Write out, without any change, the lines in the material below that run from the line with "the starting design." through the line with "VL R33K, in", both included.
==================================================
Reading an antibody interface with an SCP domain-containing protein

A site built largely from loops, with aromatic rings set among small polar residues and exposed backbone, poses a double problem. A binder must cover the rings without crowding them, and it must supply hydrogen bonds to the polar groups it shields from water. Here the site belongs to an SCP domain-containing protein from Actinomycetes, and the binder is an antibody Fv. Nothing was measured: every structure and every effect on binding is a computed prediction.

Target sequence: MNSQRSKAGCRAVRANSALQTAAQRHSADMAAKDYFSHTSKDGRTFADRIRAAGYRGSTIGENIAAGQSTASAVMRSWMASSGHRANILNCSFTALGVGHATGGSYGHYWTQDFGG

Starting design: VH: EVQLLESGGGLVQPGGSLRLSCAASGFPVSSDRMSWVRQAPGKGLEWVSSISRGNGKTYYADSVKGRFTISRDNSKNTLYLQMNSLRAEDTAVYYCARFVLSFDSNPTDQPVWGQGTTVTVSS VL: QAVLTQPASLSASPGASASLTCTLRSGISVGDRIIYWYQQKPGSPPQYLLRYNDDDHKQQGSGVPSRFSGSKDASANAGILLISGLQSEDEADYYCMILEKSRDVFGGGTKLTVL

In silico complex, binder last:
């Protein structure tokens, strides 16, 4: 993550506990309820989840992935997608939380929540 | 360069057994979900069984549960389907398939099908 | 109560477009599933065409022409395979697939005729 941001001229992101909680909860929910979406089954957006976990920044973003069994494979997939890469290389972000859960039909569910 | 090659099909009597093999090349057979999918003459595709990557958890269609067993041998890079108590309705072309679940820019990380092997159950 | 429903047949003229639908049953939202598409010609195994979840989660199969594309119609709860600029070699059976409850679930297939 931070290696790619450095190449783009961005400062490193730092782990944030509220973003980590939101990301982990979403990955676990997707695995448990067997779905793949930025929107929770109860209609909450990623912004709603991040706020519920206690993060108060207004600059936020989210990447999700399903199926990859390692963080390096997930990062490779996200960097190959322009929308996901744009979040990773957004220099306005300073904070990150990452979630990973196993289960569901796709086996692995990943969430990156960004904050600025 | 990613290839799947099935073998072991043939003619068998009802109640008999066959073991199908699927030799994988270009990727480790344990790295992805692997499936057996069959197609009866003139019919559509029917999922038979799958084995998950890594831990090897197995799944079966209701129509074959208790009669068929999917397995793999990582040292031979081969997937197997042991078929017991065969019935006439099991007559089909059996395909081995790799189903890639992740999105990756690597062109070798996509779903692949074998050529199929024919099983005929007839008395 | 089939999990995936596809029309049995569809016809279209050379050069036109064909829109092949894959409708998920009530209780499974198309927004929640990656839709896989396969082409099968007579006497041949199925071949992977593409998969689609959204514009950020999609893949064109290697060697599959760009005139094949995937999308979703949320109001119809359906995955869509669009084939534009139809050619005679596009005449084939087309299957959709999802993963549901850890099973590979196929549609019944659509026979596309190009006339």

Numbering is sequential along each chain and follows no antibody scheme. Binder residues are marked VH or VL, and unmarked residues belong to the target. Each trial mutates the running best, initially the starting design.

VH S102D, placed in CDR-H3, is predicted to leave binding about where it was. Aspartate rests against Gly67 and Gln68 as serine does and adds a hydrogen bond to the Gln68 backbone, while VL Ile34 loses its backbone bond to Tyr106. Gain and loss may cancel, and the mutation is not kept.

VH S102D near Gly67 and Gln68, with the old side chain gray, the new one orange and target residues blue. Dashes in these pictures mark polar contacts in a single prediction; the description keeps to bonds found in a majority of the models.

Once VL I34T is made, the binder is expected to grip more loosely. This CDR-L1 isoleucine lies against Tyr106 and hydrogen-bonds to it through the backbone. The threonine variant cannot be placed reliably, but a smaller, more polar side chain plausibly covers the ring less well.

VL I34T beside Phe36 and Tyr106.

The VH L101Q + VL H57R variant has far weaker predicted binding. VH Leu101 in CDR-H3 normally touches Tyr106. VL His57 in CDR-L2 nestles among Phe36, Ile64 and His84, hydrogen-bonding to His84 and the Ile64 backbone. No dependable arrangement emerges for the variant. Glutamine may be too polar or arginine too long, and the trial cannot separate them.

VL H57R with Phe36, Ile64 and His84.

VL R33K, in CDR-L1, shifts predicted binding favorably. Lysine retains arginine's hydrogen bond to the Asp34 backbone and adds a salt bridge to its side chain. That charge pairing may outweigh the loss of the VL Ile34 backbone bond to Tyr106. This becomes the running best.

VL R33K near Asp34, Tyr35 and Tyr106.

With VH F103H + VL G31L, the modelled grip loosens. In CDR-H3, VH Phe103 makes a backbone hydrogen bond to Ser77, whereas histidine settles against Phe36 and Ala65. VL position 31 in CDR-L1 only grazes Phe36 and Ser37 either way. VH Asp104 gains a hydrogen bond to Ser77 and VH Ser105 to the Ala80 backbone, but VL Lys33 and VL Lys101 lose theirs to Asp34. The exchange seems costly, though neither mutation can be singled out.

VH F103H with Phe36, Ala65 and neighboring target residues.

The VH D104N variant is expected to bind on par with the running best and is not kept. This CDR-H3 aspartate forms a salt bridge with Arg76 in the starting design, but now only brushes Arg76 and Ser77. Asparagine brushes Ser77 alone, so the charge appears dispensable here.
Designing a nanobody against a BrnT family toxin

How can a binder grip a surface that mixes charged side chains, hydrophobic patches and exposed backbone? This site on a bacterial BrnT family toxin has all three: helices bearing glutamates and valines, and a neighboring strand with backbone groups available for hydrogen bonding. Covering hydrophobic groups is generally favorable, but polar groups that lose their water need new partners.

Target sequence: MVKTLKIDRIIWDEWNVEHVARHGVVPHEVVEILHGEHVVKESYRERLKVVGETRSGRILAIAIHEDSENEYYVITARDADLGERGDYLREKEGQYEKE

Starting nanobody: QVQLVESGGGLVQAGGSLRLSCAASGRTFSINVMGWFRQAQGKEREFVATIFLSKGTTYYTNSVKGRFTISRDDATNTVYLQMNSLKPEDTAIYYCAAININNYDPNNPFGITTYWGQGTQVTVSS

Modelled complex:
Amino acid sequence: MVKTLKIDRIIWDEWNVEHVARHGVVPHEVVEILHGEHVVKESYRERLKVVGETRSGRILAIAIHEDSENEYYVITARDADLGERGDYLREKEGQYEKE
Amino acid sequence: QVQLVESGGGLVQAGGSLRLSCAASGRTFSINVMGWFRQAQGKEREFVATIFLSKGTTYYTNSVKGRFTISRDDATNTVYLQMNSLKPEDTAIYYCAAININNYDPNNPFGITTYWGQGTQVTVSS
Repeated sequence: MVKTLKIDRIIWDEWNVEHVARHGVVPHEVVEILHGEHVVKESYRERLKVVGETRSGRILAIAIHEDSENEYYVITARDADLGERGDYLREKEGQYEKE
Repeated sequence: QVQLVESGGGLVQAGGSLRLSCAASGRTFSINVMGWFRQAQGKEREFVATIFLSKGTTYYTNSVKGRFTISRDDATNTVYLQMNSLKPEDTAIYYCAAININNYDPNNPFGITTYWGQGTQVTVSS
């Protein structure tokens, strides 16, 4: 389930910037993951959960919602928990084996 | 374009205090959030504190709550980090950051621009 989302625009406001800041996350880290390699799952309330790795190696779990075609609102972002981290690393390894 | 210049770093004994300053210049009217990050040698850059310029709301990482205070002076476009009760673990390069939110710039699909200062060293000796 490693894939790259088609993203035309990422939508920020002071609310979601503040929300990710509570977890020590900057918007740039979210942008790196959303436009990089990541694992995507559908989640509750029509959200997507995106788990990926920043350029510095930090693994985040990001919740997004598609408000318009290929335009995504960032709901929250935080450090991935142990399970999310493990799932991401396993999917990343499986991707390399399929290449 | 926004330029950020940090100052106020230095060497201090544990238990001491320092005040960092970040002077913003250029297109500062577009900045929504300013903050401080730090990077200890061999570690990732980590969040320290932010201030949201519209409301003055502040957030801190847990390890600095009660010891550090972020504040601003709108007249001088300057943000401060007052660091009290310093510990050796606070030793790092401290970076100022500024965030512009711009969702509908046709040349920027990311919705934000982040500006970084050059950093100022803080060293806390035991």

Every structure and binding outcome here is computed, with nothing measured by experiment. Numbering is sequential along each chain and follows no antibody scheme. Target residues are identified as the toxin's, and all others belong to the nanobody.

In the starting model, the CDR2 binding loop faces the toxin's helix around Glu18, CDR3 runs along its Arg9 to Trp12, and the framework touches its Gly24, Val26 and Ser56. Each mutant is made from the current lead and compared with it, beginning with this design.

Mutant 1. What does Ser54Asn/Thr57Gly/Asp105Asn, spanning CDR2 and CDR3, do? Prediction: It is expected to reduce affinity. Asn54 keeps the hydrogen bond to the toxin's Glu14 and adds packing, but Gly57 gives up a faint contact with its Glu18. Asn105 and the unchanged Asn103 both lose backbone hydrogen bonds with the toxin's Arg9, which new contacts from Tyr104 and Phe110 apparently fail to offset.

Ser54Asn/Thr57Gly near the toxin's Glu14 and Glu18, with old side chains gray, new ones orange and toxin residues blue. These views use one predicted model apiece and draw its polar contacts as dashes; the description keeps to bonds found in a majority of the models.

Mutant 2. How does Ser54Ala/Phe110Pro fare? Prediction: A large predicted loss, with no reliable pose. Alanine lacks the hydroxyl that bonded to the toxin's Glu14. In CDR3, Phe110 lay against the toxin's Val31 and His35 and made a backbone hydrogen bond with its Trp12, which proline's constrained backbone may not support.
==================================================
▶ **Output of the task**:
Numbering is sequential along each chain and follows no antibody scheme. Binder residues are marked VH or VL, and unmarked residues belong to the target. Each trial mutates the running best, initially the starting design.

VH S102D, placed in CDR-H3, is predicted to leave binding about where it was. Aspartate rests against Gly67 and Gln68 as serine does and adds a hydrogen bond to the Gln68 backbone, while VL Ile34 loses its backbone bond to Tyr106. Gain and loss may cancel, and the mutation is not kept.

VH S102D near Gly67 and Gln68, with the old side chain gray, the new one orange and target residues blue. Dashes in these pictures mark polar contacts in a single prediction; the description keeps to bonds found in a majority of the models.

Once VL I34T is made, the binder is expected to grip more loosely. This CDR-L1 isoleucine lies against Tyr106 and hydrogen-bonds to it through the backbone. The threonine variant cannot be placed reliably, but a smaller, more polar side chain plausibly covers the ring less well.

VL I34T beside Phe36 and Tyr106.

The VH L101Q + VL H57R variant has far weaker predicted binding. VH Leu101 in CDR-H3 normally touches Tyr106. VL His57 in CDR-L2 nestles among Phe36, Ile64 and His84, hydrogen-bonding to His84 and the Ile64 backbone. No dependable arrangement emerges for the variant. Glutamine may be too polar or arginine too long, and the trial cannot separate them.

VL H57R with Phe36, Ile64 and His84.

VL R33K, in CDR-L1, shifts predicted binding favorably. Lysine retains arginine's hydrogen bond to the Asp34 backbone and adds a salt bridge to its side chain. That charge pairing may outweigh the loss of the VL Ile34 backbone bond to Tyr106. This becomes the running best.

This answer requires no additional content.